Maybe offenders could also reduce their sentences by doing more of this work. I think that it is a waste of taxpayers money to have these folk lazing around a jail all day when they could be put to good use. Why have many thousands of dollars worth of glass artwork when we could have a factory or workshop there?

sloppery 8:40 am 19 Jan 10

Give them an intranet with no external connectivity, and post up read only versions of websites deemed appropriate.

eyeLikeCarrots 8:40 am 19 Jan 10

Maxxiz said :

But yeah, i think its ridiculous them having internet access there. The net is not a human right… They have done something bad enough to end them up in there.
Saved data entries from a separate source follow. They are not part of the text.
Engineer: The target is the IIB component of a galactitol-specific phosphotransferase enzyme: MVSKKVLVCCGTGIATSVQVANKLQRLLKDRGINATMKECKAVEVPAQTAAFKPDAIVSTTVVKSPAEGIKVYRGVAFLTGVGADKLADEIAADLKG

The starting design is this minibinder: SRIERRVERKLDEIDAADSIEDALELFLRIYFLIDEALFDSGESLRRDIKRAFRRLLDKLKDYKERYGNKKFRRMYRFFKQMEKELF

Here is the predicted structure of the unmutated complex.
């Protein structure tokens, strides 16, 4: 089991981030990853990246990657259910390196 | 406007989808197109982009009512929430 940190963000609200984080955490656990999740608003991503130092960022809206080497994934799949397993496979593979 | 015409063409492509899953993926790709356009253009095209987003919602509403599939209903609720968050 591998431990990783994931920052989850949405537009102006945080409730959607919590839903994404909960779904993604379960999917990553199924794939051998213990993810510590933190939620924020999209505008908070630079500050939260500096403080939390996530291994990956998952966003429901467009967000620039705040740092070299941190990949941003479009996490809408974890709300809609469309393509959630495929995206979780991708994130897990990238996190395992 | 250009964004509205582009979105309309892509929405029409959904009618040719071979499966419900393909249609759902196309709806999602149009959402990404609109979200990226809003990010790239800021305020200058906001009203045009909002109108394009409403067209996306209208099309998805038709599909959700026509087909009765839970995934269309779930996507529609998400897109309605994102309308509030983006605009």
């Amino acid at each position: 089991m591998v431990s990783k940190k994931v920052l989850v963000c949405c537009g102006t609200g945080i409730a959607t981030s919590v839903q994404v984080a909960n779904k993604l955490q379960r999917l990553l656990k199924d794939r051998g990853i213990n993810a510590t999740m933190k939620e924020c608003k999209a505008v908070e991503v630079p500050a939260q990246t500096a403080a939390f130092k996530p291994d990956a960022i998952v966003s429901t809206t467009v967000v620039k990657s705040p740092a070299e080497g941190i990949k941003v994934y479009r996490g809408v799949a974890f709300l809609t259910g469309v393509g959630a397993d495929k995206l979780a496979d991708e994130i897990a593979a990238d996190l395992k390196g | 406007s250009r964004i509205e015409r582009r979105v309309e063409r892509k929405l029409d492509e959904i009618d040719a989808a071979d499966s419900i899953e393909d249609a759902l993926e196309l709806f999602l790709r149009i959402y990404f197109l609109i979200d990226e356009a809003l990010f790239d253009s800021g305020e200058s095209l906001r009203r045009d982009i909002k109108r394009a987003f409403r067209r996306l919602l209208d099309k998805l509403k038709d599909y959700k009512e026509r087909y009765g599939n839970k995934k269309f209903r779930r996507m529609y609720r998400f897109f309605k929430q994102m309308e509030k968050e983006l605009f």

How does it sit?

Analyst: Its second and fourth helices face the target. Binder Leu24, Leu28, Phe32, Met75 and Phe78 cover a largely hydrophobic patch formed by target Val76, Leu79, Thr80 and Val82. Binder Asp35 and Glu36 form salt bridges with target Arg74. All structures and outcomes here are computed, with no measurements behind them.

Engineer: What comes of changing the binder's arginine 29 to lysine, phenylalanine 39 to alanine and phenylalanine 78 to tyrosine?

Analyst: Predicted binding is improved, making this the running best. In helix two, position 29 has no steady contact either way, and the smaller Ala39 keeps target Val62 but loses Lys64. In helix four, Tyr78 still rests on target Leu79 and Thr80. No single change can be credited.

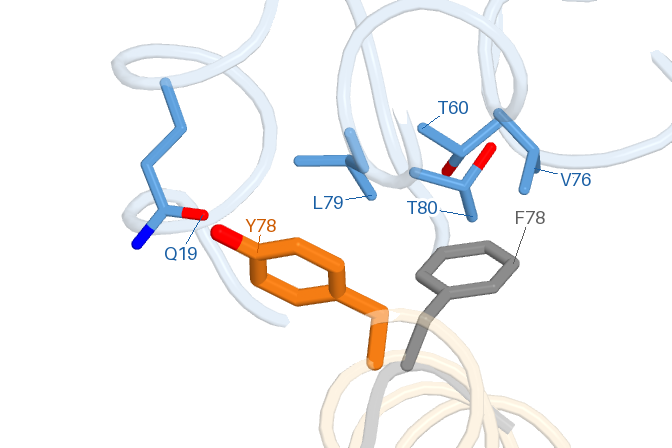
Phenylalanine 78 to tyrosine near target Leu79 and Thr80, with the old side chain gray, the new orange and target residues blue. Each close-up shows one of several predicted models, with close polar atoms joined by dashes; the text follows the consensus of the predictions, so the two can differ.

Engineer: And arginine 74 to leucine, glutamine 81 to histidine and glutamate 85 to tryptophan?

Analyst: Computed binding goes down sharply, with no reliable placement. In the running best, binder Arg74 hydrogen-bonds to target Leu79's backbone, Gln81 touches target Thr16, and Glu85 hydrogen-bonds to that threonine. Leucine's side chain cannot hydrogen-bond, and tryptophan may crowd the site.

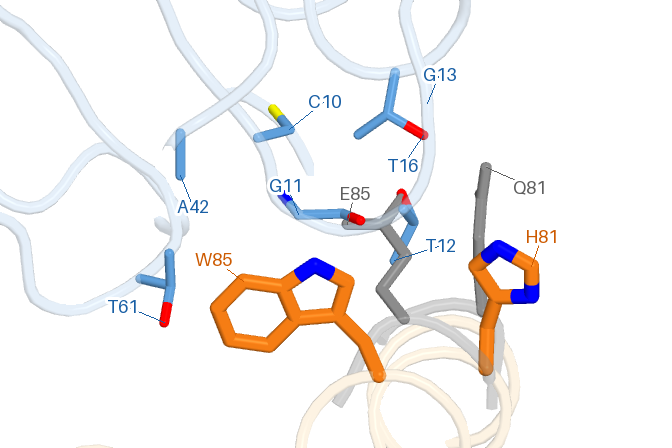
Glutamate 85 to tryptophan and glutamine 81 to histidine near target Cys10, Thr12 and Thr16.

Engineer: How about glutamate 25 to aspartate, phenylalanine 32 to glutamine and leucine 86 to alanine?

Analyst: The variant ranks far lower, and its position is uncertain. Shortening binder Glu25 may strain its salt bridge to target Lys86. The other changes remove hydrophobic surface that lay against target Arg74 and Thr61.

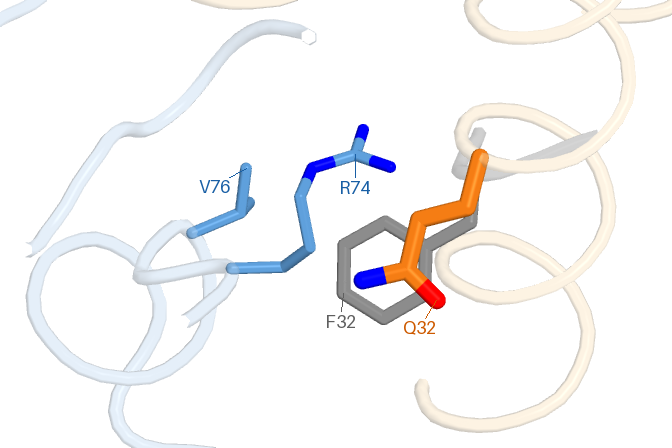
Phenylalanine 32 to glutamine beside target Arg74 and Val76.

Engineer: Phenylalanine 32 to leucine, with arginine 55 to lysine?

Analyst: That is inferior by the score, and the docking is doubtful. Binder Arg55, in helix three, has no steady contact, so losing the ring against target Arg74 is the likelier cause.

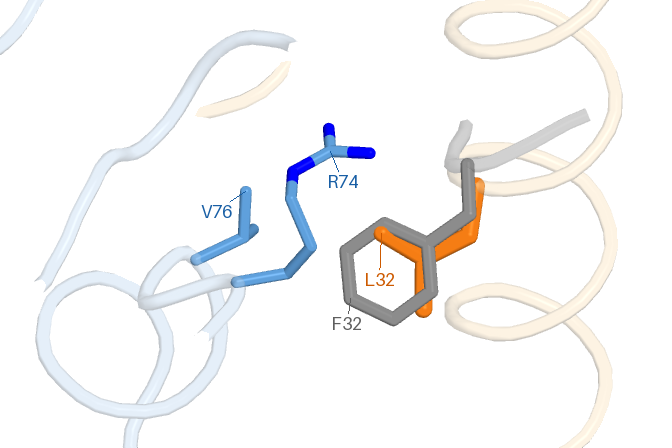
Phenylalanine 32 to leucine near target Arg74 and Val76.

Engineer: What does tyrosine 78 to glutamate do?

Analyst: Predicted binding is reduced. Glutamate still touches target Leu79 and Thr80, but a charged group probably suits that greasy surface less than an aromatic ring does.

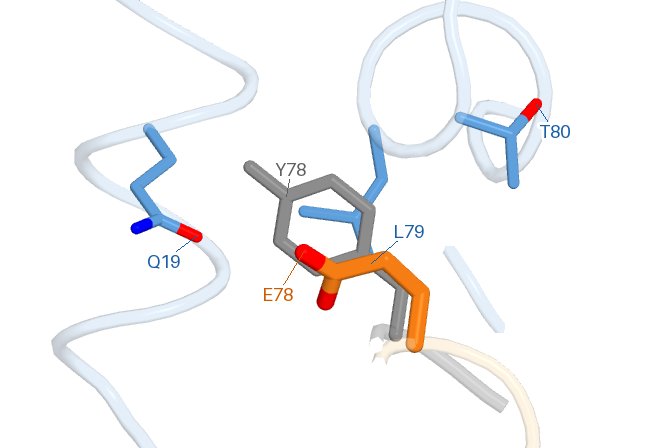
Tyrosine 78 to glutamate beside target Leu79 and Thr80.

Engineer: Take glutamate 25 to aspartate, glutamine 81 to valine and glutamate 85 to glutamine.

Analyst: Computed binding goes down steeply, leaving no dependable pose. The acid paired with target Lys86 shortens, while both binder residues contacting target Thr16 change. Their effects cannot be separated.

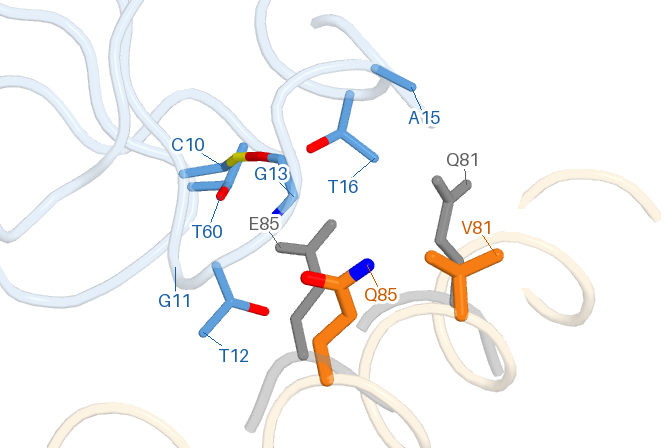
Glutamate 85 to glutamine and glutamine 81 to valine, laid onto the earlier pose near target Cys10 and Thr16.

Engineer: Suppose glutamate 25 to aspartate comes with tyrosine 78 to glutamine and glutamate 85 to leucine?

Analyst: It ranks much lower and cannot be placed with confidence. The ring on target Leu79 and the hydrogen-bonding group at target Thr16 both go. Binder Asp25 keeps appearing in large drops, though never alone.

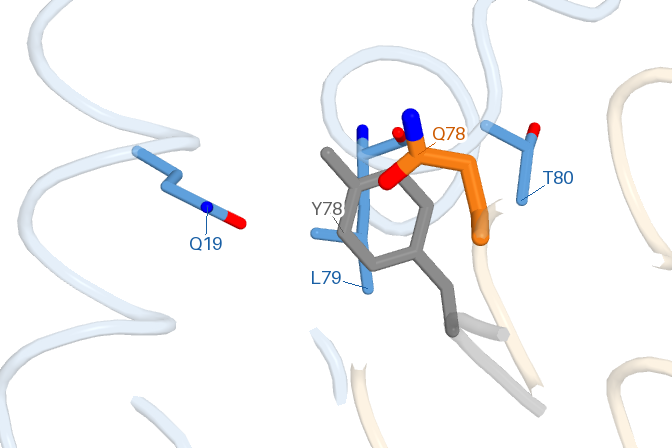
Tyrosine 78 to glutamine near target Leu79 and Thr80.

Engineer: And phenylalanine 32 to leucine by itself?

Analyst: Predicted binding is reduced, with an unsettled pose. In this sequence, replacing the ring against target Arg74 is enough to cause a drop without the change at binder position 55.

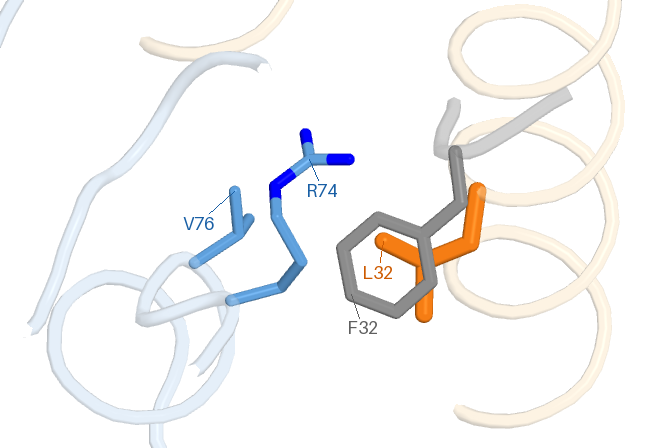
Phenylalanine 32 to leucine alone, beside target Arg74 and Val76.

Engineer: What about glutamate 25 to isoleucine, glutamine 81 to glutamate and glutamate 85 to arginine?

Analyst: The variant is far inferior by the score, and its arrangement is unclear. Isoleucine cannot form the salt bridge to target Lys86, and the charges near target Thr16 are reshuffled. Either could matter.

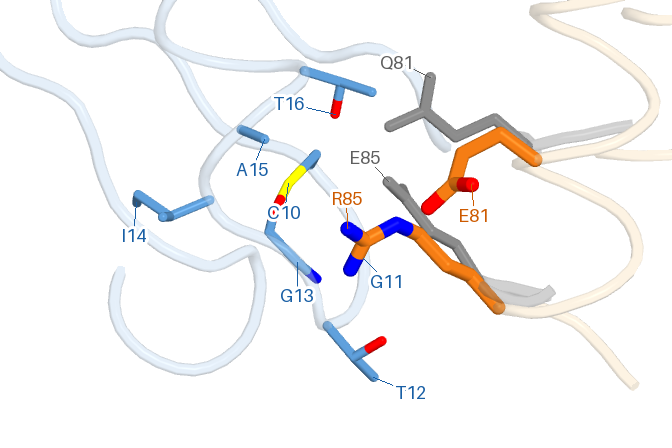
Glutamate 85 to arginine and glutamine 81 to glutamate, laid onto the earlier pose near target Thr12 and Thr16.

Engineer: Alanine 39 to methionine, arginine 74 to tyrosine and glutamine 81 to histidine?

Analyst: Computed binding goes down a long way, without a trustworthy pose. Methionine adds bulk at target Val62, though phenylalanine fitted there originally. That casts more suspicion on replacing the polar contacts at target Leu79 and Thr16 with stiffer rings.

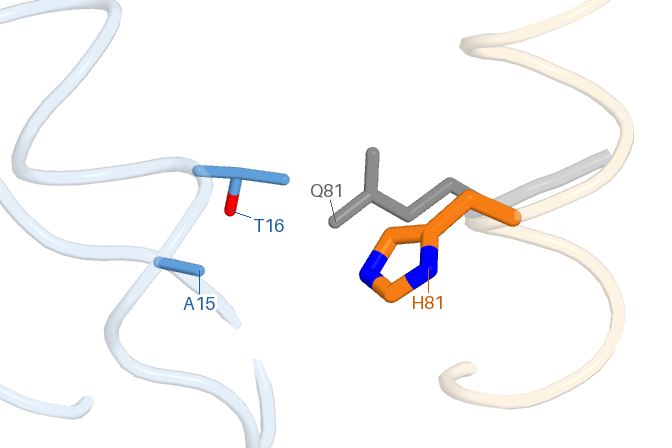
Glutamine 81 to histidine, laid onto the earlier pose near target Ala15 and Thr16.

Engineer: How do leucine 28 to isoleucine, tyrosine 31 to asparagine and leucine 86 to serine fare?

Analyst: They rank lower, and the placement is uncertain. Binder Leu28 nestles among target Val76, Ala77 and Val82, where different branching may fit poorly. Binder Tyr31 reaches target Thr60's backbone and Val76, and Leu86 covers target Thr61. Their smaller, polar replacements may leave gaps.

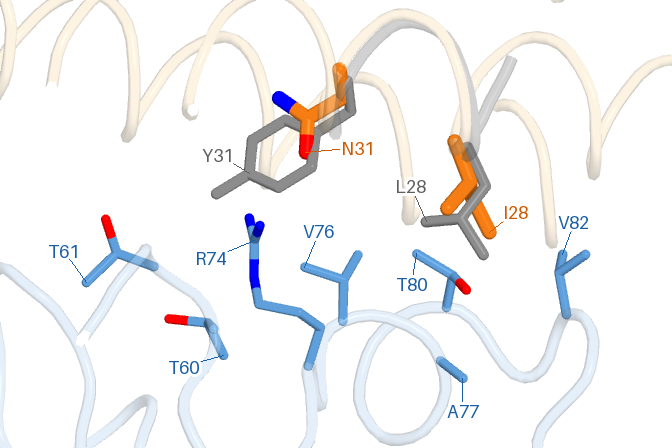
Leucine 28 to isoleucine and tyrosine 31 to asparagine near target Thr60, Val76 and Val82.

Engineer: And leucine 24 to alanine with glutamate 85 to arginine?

They deserve food water and a bed. Nothing more.

You heard that on 2UE huh ? *cough* redneck… “Lock em up and throw away the key”…

On a more serious note – how can uninformed, techno-phobe luddites like some govt rats make sensible decisions about technology…. case in point.. a certain Minister for Mis-Communications and Gestapo thinking a simple internet filter was a good idea.

Pommy bastard 7:36 am 19 Jan 10

“Internet access is a human right”? PC madness at its most rarefied, stop the world I want to get off..

Maxxiz 11:11 pm 18 Jan 10

futto said :

I hope they block bittorrent. Would not want them download episodes of Prison Break.

Hahahahahahaha

But yeah, i think its ridiculous them having internet access there. The net is not a human right… They have done something bad enough to end them up in there. They deserve food water and a bed. Nothing more.

futto 10:24 pm 18 Jan 10

I hope they block bittorrent. Would not want them download episodes of Prison Break.